Robert Middlekauff’s The Glorious Cause: The American Revolution, 1763-1789 left me scratching my head for at least three reasons. First, it’s a long book, and Middlekauff had me wondering a few times how I was going to finish the book without putting my yearly schedule behind (again). More importantly, he leaves out strange information, as if he’s merely organizing a review outline for readers who already know everything. There are no strategic maps, for instance. He might just casually mention that the British troops are headed toward Ninety-Six, as if (a) I know that Ninety-Six is a town, (b) I know where that town is, and (c) I know why any army would want to march there. Curiously and to my great confusion on at least two occasions, he refers to a subordinate officer named James Washington by last name only. (At least I think it was James: I can’t remember since the author didn’t use his first name often enough!) A reference to “Washington” in a book about the American Revolution raises exactly one monumental figure in any reader’s mind, and any other officer unfortunate enough, historiographically speaking, to share that surname should find compensation in having his first name constantly in attendance on his last. And he dismisses Benedict Arnold’s treason, surely an important part of the story of the Revolution, to a subordinate clause: “Arnold, who had defected to the British . . . .”

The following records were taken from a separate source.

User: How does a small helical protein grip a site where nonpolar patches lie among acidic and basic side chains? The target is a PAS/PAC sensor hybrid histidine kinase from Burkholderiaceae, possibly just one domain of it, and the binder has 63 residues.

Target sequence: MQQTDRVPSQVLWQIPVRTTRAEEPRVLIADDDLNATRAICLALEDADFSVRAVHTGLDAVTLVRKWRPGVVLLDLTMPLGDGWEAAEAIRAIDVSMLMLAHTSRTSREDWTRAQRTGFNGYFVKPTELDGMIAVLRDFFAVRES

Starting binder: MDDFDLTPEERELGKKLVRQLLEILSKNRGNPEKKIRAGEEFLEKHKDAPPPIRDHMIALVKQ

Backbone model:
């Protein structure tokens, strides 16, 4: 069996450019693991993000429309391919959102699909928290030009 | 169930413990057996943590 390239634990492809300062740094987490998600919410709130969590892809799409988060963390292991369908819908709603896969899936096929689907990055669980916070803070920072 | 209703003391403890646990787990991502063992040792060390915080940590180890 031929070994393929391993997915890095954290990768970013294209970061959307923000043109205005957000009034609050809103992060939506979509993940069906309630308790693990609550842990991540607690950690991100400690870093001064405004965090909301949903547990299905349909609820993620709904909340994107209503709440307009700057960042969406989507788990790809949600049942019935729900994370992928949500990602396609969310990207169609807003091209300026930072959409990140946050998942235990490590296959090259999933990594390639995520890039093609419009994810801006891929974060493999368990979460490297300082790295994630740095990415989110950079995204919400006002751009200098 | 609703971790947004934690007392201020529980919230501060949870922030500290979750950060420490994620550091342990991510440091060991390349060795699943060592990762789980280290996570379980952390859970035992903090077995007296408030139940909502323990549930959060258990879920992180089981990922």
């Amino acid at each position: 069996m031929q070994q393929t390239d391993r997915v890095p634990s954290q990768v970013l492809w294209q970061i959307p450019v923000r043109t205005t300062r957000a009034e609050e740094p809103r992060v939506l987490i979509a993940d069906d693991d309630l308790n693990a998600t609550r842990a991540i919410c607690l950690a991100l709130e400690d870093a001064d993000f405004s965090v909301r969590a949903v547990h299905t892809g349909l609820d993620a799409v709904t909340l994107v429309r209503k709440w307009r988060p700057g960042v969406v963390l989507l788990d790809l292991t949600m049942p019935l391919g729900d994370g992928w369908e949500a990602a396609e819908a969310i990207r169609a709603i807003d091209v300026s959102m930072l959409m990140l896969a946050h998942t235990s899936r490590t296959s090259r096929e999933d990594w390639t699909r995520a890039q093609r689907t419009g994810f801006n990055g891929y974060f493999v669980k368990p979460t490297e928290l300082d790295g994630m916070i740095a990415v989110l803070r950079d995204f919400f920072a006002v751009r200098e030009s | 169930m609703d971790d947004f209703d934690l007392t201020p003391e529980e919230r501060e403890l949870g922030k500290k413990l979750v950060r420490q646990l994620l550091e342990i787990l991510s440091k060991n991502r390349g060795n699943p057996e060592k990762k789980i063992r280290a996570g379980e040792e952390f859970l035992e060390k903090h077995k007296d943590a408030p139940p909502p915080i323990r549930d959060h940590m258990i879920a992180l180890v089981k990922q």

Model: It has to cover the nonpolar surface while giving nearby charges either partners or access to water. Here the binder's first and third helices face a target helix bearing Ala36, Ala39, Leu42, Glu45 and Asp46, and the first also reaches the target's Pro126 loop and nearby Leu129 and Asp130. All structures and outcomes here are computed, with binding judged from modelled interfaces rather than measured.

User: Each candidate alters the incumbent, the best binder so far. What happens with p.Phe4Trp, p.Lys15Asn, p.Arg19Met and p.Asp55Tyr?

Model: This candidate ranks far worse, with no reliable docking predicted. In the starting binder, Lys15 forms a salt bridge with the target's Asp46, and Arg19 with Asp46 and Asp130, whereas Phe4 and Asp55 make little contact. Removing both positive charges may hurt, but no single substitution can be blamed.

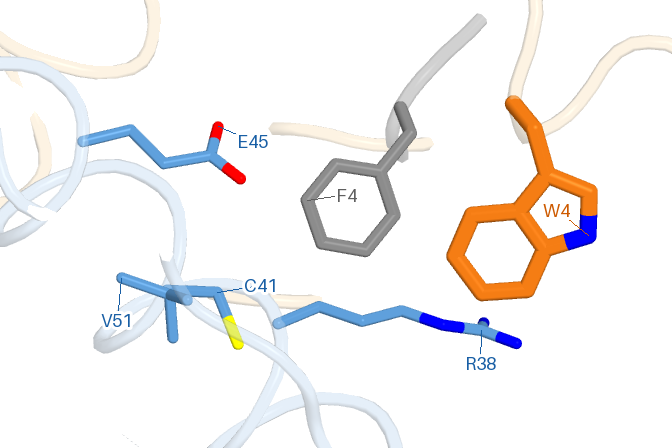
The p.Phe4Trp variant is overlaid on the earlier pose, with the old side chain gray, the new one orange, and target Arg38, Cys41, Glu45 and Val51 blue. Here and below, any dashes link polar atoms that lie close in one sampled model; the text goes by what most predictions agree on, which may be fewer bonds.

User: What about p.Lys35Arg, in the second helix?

But the biggest head-scratcher is that this volume in the Oxford History of the United States accepts unquestionably the epithet “Glorious Cause,” a phrase used by Washington (you know which one!) in accepting the leadership of the Continental Army. Loyalists simply could not see the “inevitable conclusion,” Middlekauff states without nuance, that Britain’s policies were intolerably destructive of liberty. My response: if taxation without representation makes subjects into slaves, then the District of Columbia is full of slaves. Well, OK, I actually sort of believe that that’s in fact the state of DC. But their condition is not intolerable to the point that those citizens have been driven to any “inevitable conclusion” of rebelling against the national government that operates in their city. Loyalists, then, were not so blind as Middlekauff would make them. And yet he offers nothing from diaries, correspondence, or journalism that might help the reader examine the motives of those who stayed true to their King.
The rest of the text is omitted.